Congress is currently going through the process of renewing authorization and funding for all school meal programs, including the USDA Farm to School Grant program, through the Child Nutrition Act Reauthorization (CNR). CNR expired September 30, 2015, which means Congress is now significantly behind in reauthorizing several critical nutrition, anti-hunger, and education programs for our nation’s children.
NSAC is currently working with our partners at the National Farm to School Network, along with key congressional champions, to encourage Congress to pass a CNR package with a robust Farm to School Grant Program expeditiously.
Four months after the last iteration of CNR expired, on January 20, the Senate Agriculture Committee took a critical step forward by unanimously voting their new version of the bill out of committee. Titled “Improving Child Nutrition Integrity and Access Act of 2016”, the Senate committee bill includes an increase of $5 million in annual grant funding for the Farm to School Grant Program (from $5 to $10 million per year), which would significantly help school meal programs to increase local food purchases and expand educational food and agriculture activities.
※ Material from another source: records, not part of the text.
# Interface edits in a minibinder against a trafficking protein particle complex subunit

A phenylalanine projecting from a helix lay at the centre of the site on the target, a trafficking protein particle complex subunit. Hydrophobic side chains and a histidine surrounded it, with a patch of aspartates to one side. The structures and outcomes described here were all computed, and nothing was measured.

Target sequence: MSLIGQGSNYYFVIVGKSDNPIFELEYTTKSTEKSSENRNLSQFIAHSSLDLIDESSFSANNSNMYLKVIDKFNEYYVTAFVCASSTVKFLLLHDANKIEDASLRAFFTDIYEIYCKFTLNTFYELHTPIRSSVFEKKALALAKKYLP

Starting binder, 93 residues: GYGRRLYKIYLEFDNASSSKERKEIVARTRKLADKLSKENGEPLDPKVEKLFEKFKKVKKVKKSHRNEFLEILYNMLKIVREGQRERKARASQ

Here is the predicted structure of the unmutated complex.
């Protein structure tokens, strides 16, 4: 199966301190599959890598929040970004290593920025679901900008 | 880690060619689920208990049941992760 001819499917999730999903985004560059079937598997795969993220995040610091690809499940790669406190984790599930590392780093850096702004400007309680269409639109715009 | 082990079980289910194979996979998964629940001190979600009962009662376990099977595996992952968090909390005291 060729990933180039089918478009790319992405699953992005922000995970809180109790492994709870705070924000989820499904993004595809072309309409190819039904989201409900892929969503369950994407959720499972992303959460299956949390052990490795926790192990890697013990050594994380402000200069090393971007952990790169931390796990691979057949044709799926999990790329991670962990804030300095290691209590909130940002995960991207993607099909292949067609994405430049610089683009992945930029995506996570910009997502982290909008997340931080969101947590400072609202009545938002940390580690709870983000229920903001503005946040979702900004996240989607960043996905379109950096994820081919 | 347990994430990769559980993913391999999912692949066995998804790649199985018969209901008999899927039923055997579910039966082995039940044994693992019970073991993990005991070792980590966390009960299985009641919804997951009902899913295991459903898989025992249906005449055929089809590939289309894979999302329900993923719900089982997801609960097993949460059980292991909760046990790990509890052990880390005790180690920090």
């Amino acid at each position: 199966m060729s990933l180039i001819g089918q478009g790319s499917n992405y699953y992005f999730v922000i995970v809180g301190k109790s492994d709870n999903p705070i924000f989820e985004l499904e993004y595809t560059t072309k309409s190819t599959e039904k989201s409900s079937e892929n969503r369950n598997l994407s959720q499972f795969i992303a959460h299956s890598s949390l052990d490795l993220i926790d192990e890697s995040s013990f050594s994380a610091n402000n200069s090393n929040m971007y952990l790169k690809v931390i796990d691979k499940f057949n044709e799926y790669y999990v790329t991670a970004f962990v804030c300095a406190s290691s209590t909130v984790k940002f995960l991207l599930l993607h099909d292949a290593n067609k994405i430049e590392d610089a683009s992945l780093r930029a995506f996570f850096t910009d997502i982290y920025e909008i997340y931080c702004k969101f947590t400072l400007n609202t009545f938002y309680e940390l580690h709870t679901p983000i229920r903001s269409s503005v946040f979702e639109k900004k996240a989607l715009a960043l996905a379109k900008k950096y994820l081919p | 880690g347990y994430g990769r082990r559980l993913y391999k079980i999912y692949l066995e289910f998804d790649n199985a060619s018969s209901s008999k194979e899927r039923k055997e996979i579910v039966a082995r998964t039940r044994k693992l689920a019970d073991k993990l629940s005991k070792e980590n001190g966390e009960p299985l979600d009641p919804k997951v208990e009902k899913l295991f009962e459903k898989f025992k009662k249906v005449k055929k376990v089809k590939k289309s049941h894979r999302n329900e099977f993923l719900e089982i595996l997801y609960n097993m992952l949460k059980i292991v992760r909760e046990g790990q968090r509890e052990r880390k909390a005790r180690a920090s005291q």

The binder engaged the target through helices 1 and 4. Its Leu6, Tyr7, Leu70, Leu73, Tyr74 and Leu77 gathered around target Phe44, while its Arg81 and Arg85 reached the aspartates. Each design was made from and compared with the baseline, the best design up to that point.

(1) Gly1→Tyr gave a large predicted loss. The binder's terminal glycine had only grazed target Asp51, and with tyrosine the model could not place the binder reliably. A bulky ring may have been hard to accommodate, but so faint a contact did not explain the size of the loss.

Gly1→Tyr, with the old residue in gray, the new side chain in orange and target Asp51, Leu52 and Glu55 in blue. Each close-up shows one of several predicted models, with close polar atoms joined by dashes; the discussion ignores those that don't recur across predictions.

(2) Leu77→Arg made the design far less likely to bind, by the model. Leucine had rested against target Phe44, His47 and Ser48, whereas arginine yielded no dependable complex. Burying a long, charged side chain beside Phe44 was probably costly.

The House Education and Workforce Committee, which has jurisdiction over CNR in the House, has yet to release or consider in committee their own version of the bill. However, NSAC has it under good authority that staff and committee members are in the process of writing their version of the bill, which they have indicated they plan to mark-up in committee in the near future.
NSAC has been actively urging House Education and Workforce Committee members and staff to follow the Senate’s lead and submit a robust CNR that supports our children and our family farmers, including, of course, a strong Farm to School grant program.